Men who work with Joanna call her difficult, and unwilling to interact with them, as she often keeps to herself or other women in the office. She is closed off mind and body, every inch of her torso covered in professionally appropriate attire that confirms that she indeed does wear the pants in whatever space she’s in.
While she barely wears pants as China Blue, Joanna clearly takes power from the reverse gender play that comes with this other role she has carved out for herself. Concealing her dirty blonde bob with a platinum wig and smearing her eyes with blue eyeshadow begins her transformation from “frigid bitch” to fearless freak, allowing her to step away from her daytime persona and into the night. In the office, she walks with purpose, but on the streets she strolls playfully, daring anyone and everyone to gawk at her.
If Joanna acted this way at work, she’d be judged in a whole other way, not taken seriously despite her obvious ambition (see also: Dolly Parton as Doralee in 9 to 5). But at this other job, it’s a power move, a neon sign telling people that she is, well, open for business.

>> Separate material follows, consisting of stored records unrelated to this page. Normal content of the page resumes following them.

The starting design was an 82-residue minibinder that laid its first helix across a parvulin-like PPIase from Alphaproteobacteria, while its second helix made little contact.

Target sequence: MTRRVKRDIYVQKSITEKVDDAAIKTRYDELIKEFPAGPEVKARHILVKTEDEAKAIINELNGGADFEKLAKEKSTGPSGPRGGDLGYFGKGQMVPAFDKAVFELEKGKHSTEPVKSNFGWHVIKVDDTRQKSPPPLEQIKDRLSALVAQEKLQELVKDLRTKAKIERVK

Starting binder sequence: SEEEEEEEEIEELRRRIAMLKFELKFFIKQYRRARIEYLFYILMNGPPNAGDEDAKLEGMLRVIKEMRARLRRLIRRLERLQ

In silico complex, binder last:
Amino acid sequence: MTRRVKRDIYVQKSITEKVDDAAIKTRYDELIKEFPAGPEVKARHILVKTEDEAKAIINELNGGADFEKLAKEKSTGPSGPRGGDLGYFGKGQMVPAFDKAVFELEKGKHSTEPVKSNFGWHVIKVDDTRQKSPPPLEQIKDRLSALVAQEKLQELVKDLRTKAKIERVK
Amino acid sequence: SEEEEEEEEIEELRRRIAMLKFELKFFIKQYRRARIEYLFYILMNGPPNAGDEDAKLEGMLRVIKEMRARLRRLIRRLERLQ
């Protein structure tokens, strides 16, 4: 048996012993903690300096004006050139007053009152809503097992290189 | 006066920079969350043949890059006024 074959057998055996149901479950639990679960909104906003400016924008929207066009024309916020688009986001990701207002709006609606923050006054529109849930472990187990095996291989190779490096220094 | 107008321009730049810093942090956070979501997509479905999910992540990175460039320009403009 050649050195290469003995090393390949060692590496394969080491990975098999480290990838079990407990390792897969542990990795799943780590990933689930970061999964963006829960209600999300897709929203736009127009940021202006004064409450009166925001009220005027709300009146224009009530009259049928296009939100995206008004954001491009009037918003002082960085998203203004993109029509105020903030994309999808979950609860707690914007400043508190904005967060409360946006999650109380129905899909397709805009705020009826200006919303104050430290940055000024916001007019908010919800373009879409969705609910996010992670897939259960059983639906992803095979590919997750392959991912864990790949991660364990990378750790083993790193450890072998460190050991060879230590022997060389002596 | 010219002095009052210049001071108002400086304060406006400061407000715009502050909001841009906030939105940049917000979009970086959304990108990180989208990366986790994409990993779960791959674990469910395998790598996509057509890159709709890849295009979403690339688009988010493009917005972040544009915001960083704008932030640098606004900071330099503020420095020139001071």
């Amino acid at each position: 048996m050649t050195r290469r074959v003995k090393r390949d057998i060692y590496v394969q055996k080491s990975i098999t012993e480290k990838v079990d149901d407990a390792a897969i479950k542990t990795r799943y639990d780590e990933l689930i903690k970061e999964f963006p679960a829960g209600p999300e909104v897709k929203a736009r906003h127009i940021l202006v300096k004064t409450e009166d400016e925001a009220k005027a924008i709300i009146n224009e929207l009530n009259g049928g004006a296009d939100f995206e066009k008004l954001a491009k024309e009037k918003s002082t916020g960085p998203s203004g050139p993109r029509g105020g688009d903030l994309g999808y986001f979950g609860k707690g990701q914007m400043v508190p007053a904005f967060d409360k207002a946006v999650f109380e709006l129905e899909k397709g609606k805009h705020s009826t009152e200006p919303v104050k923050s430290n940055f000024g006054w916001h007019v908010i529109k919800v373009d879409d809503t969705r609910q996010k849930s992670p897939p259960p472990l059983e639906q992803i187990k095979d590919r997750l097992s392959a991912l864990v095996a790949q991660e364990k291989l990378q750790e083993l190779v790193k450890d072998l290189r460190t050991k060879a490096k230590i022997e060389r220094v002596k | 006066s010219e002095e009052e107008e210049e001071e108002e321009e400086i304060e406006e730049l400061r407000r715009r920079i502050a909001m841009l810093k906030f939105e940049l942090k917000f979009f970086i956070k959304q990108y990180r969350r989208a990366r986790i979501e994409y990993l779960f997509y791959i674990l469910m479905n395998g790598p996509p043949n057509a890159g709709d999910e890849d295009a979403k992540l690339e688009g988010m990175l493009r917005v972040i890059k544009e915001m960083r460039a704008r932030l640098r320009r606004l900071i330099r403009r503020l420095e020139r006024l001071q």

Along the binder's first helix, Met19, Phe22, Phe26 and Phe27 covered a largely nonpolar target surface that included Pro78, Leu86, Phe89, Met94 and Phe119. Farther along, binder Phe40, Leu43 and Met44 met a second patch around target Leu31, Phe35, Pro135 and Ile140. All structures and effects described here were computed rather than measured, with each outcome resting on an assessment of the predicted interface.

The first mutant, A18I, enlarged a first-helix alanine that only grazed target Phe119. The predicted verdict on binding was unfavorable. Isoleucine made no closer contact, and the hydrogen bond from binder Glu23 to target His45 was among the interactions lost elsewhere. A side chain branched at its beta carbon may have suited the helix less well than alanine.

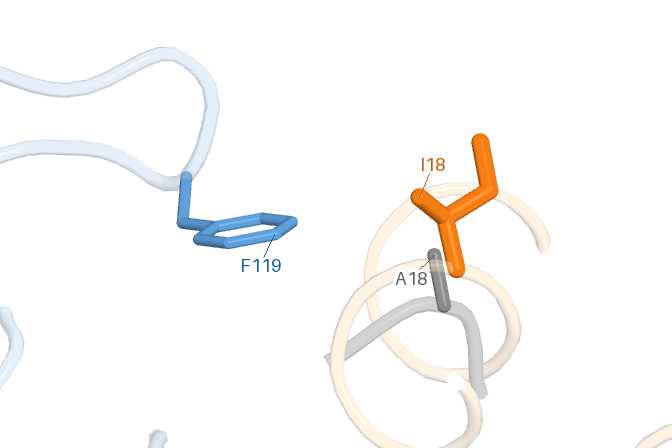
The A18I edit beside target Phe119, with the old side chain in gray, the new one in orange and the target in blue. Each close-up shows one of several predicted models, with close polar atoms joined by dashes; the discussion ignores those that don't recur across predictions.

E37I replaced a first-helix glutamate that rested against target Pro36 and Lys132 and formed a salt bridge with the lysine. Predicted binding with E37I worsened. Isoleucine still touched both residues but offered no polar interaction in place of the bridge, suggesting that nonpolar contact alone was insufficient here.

Crimes of Passion doesn’t explicitly tell us this while it’s busy wasting time with an unhappy husband who becomes obsessed with China (and later Joanna). But it’s safe to say that Joanna, as smart and capable as she appears, knows exactly what she’s doing with her various acts of gender play. After all, she works at a fashion design house, spending her daytime hours dreaming up things for others to wear.
Whether dressed as Joanna or as China, this woman is a master manipulator, imagining what might fulfill her client’s masturbatory fantasies before they can conceive of them. She’s literally got panties in every color and a killer sense of style ready to put into action.
EXPRESS WHAT YOU GOT, BABY, READY OR NOT
Joanna’s whip smart business savvy is what attracts two specific men: former quarterback Bobby (John Laughlin, the poor man’s Michael Schoeffling) and Reverend Peter Shayne (Anthony Perkins). Yes, China has many men on her recurring roster, but these two make a special mark as they see past her flirtatious facade in different ways. Bobby wants to get to know Joanna, while the reverend thinks he already does, his radar for fellow freaks going into overdrive whenever he sees her out on the town.
Like Joanna, Reverend Peter Shayne has many sides. One minute he’s in full salvation mode, claiming he can “save your soul, whore!” The next minute he’s pulling out a bag full of sex toys that could literally kill you. In fact, he could be classified as a serial killer, seeing as he murders several other sex workers on screen before coming for the object of his obsessions.
While Peter clearly has not found a way to safely channel his innermost desires, Joanna has, a fact that enrages the so-called man of god. As the film’s finale makes clear, he wants nothing more than to be as free as Joanna, wearing her signature China Blue dress and wig after begging her to kill him with his “Superman” vibrator.
In a way, it’s a happy ending for Peter, as he dies as he might have liked to live. But you have to wonder how many lives might have been saved if Peter had the courage to live his truth, even part-time.
We don’t technically see what happens to Joanna after her final run-in with Peter as the film ends with Bobby in group therapy, where he reveals he’s now in a relationship with her. Given this information and an earlier scene where Joanna as China refuses to have sex with a dying man, we can only assume that her days of sex work are over. I just hope she brought her closet full of goodies home for her and Bobby (and whomever else) to play with.
Crimes of Passion is a challenging film in many ways, controversial in its time for its unflinching sexuality which almost got it an X rating. But part of what likely upset audiences in 1984 and may still irk people in 2023 is that it gets to the heart of an eternal truth: censorship—whether internal or external—is a stone cold killer. Wearing and doing what you want is the only way to survive.